Look for the word "minibinder" in the data below, and copy every line that holds it.

ENTRIES PROVIDED: Begin

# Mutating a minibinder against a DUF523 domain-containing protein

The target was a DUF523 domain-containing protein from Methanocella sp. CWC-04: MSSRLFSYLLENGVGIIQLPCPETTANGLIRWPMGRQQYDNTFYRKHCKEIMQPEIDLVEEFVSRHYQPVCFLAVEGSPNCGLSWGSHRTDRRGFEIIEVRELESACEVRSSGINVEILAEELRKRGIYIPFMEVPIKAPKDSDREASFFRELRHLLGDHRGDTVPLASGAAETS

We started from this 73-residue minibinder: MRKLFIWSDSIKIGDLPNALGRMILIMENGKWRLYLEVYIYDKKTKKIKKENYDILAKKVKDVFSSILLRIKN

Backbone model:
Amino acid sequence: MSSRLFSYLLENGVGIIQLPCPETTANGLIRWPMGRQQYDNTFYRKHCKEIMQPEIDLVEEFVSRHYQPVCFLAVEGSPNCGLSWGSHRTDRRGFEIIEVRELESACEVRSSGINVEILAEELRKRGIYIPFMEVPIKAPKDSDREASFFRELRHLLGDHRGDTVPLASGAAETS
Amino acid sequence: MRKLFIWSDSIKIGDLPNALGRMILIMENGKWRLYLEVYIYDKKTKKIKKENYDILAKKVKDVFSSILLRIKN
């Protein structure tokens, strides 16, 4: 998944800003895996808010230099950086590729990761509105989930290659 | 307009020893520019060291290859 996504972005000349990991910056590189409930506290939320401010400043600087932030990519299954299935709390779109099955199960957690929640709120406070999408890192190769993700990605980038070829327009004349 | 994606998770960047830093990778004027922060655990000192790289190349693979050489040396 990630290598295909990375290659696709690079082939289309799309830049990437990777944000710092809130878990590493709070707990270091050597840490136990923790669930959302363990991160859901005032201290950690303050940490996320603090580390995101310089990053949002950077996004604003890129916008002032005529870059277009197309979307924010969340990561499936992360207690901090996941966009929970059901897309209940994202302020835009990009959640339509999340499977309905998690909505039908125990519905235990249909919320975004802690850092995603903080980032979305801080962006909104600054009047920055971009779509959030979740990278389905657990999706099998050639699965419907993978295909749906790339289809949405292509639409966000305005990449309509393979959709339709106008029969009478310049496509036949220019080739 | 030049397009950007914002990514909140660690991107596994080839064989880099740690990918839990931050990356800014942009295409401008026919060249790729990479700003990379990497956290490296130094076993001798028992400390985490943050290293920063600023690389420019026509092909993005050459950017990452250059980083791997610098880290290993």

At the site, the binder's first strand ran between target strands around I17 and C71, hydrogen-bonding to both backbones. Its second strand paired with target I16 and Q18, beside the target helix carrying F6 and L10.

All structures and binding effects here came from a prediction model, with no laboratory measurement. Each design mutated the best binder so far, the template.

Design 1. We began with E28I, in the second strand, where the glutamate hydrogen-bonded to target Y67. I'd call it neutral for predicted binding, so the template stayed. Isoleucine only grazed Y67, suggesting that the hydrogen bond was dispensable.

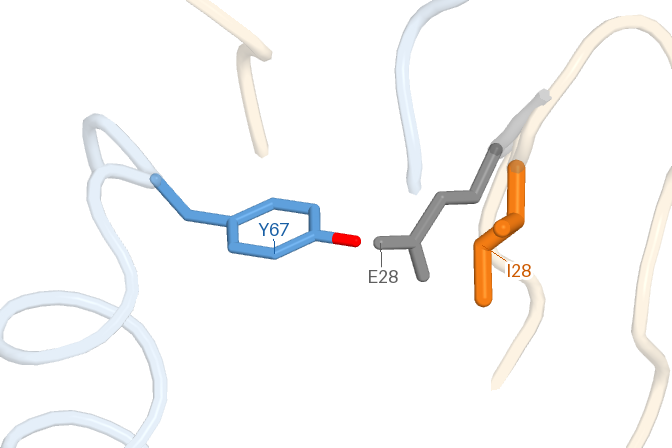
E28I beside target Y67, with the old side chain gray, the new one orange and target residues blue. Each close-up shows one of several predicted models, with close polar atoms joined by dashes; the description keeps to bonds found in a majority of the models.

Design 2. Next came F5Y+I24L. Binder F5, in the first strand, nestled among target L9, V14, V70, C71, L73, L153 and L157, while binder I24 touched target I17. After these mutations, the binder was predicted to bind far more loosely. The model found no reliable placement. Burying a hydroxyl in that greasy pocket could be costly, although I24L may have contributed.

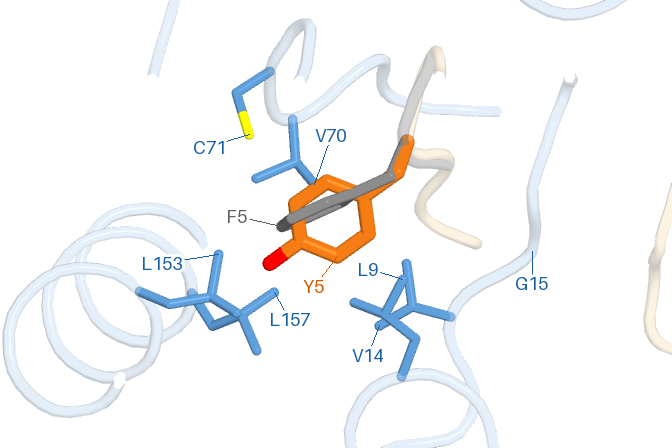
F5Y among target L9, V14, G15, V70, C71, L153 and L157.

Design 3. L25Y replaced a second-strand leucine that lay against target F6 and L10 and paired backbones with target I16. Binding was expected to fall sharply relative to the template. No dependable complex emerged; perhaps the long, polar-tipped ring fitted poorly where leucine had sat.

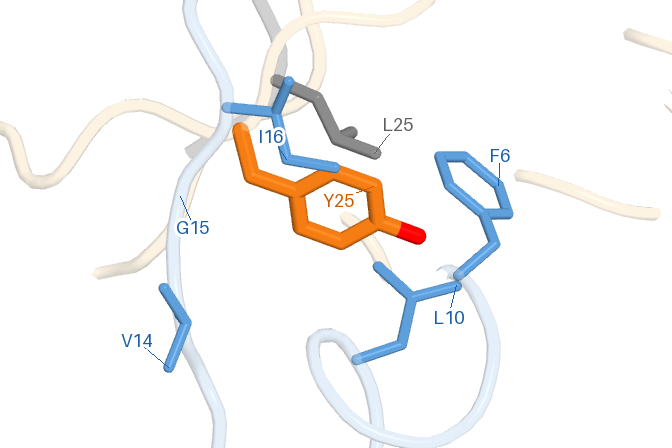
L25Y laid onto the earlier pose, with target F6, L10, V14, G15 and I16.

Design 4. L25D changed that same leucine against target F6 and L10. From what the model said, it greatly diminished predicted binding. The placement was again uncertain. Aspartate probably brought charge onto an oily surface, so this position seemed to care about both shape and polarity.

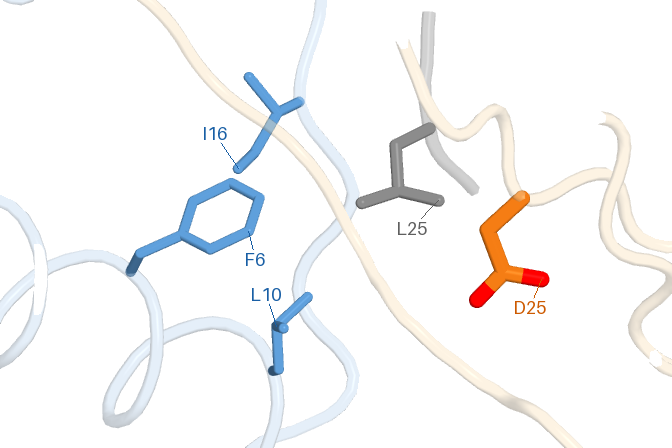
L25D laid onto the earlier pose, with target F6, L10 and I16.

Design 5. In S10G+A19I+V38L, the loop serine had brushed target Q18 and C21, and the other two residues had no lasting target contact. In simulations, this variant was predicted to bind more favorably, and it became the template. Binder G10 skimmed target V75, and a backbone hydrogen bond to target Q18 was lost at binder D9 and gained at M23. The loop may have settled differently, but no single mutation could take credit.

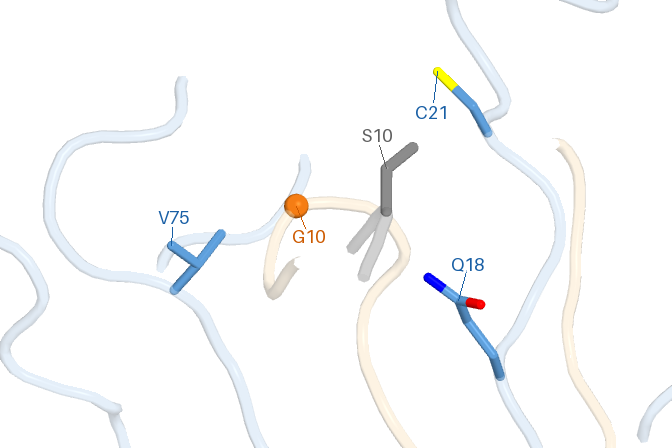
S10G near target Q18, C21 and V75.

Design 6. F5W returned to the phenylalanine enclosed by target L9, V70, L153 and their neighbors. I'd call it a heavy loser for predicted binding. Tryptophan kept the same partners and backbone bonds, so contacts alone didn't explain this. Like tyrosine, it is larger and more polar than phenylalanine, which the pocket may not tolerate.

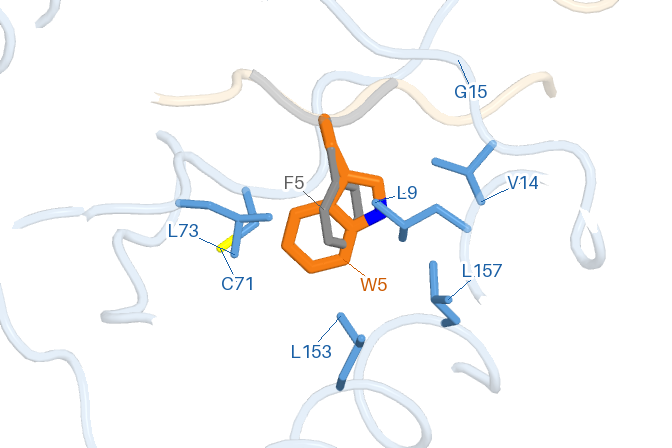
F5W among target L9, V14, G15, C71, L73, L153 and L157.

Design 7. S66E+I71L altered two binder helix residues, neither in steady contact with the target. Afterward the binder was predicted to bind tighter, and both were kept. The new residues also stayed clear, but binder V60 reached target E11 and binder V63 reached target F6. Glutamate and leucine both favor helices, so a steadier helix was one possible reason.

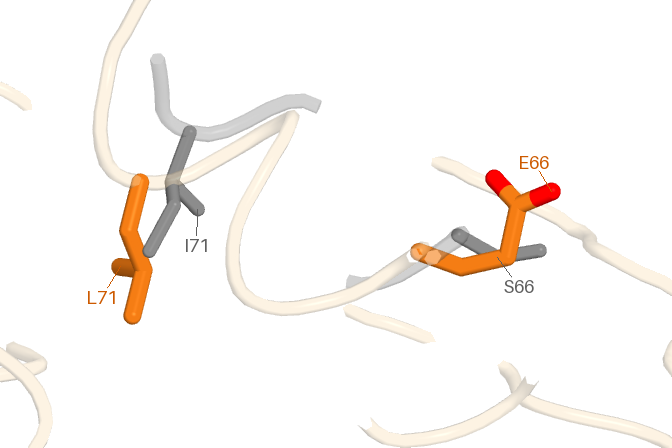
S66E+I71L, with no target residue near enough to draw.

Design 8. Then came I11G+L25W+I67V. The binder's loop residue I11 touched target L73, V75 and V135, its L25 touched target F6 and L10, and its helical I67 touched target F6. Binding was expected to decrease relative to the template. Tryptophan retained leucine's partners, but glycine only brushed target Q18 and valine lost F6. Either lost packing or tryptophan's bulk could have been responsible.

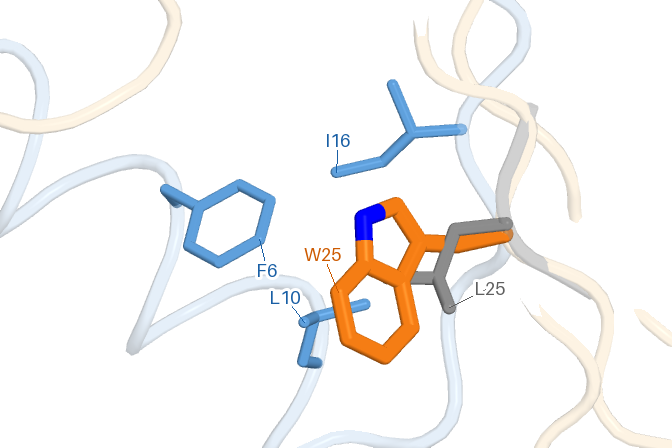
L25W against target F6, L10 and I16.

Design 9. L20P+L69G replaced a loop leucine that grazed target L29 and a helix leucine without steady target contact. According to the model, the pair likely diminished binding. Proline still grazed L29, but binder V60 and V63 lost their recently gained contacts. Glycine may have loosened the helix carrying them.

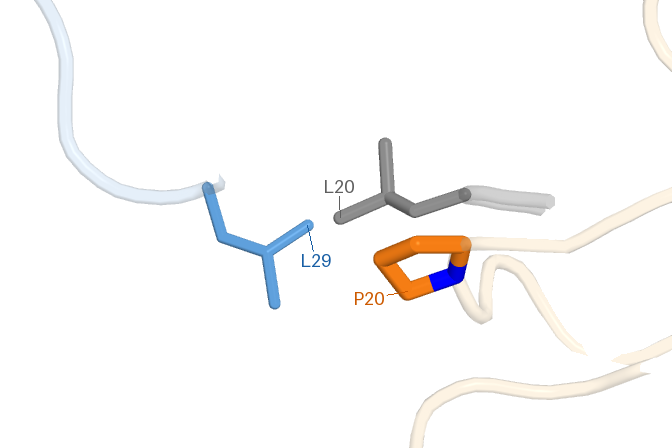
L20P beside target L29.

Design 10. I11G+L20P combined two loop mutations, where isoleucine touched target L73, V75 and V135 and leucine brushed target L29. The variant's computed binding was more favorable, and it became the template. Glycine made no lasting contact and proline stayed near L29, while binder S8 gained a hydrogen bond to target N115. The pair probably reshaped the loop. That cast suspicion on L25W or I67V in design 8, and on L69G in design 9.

ENTRIES PROVIDED: End

▶ **SOLVED PROBLEM**
# Mutating a minibinder against a DUF523 domain-containing protein
We started from this 73-residue minibinder: MRKLFIWSDSIKIGDLPNALGRMILIMENGKWRLYLEVYIYDKKTKKIKKENYDILAKKVKDVFSSILLRIKN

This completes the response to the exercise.